While The Killer is as richly, sleekly directed as any of Fincher’s other work, it throws a formal curve with what might be his most prominent use of handheld cinematography. This isn’t to say it takes up most of the film—the majority of the images still use steadicams, dolly tracks, and the like—but there are entire sequences shot handheld as a means to establish The Killer’s own frantic anxiety, his loss of control. This first use is subtle: as he waits to do a job, some delivery men unexpectedly show up, and he must hide in the shadows as he waits to potentially kill them. He doesn’t have to, but the tension in that possibility is established by the slightest distortion, the slightest shake of the camera. It’s the first time we’ve seen The Killer be worried, and it’s a fascinating sight.
When a job goes wrong and he’s on the run, however, his motorcycle padlock won’t budge, the camera violently pans from the padlock to The Killer’s motorcycle helmet.
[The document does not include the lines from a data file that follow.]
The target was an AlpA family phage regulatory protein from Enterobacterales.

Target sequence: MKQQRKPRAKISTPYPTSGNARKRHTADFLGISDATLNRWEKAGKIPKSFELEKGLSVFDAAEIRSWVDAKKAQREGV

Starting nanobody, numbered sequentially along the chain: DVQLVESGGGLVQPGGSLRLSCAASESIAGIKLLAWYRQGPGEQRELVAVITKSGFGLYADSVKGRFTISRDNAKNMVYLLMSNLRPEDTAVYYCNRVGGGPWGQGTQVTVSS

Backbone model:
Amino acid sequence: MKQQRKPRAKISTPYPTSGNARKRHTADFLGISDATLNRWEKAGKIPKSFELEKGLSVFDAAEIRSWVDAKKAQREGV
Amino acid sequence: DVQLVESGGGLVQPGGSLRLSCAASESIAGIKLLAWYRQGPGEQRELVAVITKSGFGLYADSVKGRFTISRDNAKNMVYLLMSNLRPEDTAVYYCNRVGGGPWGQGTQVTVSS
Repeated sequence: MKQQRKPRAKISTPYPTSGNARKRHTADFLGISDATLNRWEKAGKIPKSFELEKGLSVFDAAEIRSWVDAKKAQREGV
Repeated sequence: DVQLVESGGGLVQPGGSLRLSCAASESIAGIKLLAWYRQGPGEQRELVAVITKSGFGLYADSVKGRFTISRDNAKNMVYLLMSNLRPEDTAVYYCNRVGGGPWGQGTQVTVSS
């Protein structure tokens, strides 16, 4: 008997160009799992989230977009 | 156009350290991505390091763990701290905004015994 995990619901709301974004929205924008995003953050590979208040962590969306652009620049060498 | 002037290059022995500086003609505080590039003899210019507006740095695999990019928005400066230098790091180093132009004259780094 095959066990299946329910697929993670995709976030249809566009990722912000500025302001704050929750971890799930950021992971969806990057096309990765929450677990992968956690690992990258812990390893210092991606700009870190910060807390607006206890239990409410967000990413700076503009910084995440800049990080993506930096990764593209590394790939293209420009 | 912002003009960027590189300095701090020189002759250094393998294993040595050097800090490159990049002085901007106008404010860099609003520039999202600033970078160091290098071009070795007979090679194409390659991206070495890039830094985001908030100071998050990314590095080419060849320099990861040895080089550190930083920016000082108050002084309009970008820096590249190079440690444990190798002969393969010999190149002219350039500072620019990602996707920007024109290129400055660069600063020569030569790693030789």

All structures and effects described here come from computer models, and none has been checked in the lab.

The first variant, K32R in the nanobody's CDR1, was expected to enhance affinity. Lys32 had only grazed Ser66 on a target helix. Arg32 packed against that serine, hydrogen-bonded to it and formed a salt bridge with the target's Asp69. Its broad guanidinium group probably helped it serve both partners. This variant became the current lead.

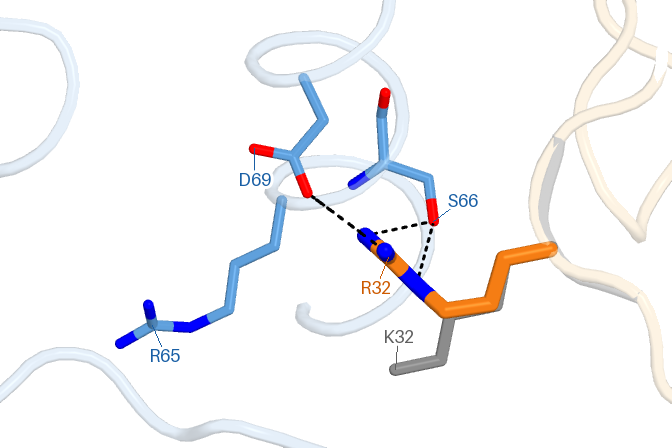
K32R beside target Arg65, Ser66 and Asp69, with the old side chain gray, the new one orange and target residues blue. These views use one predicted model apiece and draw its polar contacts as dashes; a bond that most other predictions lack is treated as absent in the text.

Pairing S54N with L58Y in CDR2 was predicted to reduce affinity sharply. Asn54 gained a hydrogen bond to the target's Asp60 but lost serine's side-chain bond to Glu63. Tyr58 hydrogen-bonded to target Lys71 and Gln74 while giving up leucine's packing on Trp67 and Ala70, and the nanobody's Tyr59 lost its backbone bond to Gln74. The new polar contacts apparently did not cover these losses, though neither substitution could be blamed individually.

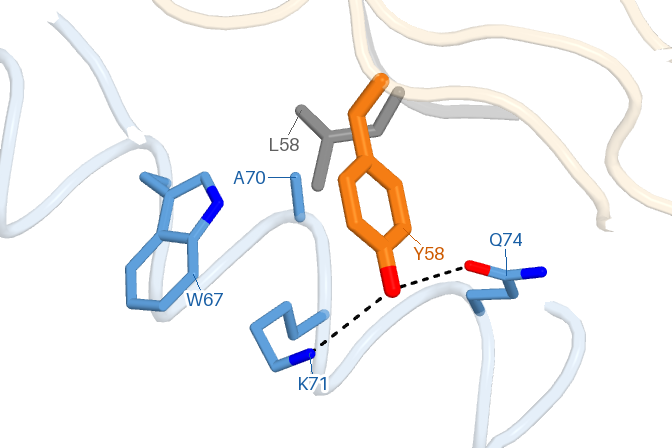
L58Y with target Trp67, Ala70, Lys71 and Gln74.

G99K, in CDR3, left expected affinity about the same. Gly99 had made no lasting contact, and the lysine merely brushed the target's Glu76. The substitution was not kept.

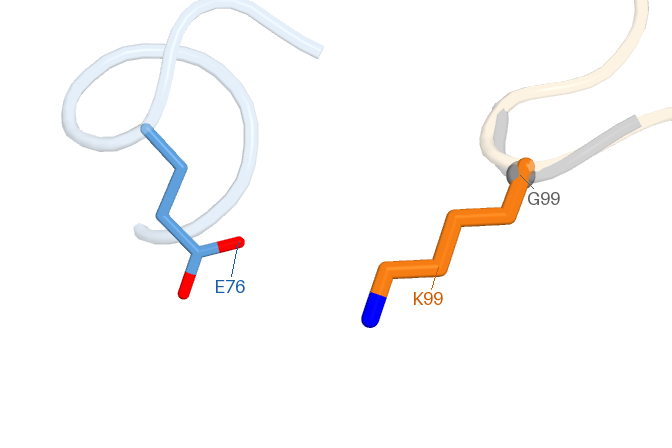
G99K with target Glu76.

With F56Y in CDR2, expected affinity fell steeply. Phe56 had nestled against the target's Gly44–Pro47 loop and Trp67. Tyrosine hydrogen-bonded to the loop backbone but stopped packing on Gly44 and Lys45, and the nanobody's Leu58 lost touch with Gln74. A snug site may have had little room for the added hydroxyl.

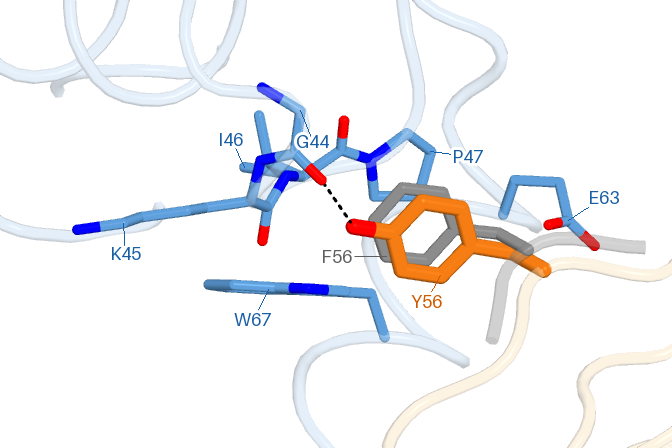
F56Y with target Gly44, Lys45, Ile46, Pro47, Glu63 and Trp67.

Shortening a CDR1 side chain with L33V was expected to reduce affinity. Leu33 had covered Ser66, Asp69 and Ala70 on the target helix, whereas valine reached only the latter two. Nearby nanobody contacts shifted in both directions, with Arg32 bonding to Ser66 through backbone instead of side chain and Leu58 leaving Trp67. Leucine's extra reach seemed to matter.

We can’t see his face, but given the frantic motions of both his head and the camera, we can tell he’s terrified. The most prominent (and best) use of shaky cam is during a spectacular fight scene between The Killer and another, notably larger, assassin. The cinematography captures a flawless balance between viscerality and clarity. Up until this point, we’ve seen The Killer kill quite a few people. We’ve seen his ability to blend in, his willingness to kill, his ability to kill, but we haven’t seen his ability to fight mano-a-mano, and battling this hulk of a man credited only as The Brute (Sala Baker, who wore Sauron’s armor in Peter Jackson’s Lord of The Rings trilogy, in case you wondered just how big this Brute is). It’s the only scene when The Killer’s life is out of his own hands, and each of The Brute’s punches, each time The Killer is thrown into a table or wall, practically sounds like thunder.
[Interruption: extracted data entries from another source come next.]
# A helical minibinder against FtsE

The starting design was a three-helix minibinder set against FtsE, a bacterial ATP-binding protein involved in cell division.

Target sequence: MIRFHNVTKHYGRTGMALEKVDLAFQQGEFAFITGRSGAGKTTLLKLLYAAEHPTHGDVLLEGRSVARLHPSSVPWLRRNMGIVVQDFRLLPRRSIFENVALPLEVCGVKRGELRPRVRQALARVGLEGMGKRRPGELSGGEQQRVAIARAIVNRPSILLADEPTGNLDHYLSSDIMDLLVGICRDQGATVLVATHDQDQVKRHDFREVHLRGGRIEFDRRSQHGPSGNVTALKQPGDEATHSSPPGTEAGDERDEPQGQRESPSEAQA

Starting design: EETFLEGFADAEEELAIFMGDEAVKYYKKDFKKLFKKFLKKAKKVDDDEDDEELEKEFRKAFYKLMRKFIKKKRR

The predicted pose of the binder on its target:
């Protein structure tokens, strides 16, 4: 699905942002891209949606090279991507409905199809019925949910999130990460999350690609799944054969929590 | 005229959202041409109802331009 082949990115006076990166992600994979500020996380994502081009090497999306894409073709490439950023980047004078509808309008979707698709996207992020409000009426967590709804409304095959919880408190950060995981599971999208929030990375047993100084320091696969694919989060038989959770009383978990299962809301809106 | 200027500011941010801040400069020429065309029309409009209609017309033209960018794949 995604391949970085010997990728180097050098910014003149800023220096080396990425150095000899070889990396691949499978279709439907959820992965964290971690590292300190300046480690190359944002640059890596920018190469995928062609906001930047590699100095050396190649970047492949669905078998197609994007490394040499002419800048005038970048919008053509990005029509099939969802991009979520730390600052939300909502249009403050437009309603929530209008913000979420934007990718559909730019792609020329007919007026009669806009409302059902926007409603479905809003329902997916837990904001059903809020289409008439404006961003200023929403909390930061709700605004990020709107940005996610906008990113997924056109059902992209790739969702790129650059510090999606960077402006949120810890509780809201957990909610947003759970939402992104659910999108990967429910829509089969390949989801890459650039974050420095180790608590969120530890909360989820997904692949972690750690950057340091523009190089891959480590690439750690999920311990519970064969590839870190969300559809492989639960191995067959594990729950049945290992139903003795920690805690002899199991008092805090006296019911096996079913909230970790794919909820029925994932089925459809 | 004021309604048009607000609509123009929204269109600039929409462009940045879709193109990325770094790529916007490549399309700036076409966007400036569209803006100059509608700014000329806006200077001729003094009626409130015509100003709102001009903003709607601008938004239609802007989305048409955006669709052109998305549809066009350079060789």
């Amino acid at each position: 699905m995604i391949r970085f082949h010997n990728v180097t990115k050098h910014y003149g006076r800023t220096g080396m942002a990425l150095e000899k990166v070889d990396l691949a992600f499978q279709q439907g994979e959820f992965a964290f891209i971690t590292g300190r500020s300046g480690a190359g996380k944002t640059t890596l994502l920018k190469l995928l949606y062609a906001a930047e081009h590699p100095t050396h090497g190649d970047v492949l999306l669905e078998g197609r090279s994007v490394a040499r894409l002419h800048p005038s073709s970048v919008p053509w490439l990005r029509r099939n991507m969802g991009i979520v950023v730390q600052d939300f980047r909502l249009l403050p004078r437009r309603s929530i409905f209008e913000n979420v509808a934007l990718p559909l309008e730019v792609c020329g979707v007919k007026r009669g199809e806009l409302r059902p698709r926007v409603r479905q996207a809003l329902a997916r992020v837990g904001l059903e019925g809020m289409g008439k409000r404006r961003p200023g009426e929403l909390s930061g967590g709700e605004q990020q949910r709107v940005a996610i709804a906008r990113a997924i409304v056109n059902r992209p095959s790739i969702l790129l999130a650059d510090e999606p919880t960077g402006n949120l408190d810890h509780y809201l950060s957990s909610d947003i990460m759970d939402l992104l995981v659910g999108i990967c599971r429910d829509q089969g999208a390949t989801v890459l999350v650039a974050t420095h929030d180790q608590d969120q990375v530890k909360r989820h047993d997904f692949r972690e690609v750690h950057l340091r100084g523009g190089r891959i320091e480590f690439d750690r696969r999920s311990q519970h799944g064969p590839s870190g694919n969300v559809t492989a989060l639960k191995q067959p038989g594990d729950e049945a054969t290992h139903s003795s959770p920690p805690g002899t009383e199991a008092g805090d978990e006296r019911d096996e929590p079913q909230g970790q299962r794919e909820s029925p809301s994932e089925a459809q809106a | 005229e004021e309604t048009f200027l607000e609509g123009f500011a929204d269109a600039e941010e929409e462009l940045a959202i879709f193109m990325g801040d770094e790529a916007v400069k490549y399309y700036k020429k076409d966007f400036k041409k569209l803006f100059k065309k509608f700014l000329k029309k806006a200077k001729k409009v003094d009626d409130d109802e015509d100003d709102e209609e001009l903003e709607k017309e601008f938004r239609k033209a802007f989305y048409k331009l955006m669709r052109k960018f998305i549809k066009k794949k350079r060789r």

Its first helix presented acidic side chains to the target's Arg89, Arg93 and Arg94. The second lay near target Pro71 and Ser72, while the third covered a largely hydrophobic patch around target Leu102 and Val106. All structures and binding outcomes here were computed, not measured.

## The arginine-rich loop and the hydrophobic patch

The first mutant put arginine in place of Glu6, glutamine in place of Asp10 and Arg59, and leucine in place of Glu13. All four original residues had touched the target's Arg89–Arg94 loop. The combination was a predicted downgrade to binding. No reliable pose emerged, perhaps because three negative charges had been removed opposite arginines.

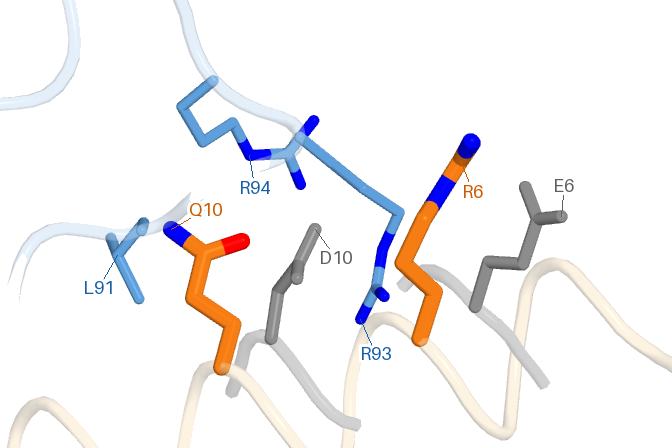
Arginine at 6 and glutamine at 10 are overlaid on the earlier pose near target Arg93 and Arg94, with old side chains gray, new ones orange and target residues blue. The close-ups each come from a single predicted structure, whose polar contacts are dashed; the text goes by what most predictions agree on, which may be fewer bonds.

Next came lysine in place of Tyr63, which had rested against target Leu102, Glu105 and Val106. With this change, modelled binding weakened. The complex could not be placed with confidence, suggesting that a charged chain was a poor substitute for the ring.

This was an easy review to write, but it’s not so easy to end. There’s so much to say about the craft, the structure, the characterization, yet the film ends on a wholly content note. The Killer could only get this money from killing, and he relishes every penny. Aggro Dr1ft’s declaration to love and God at its end was messy and possibly insincere, but it may at least inspire the viewer to find a proper outlet for love. The Killer has no interest in such a declaration, even a messy one.
Whether you’re left uncomfortable by it, find yourself a little jealous, or simply feel nothing, its ending is as honest an ending as you can get.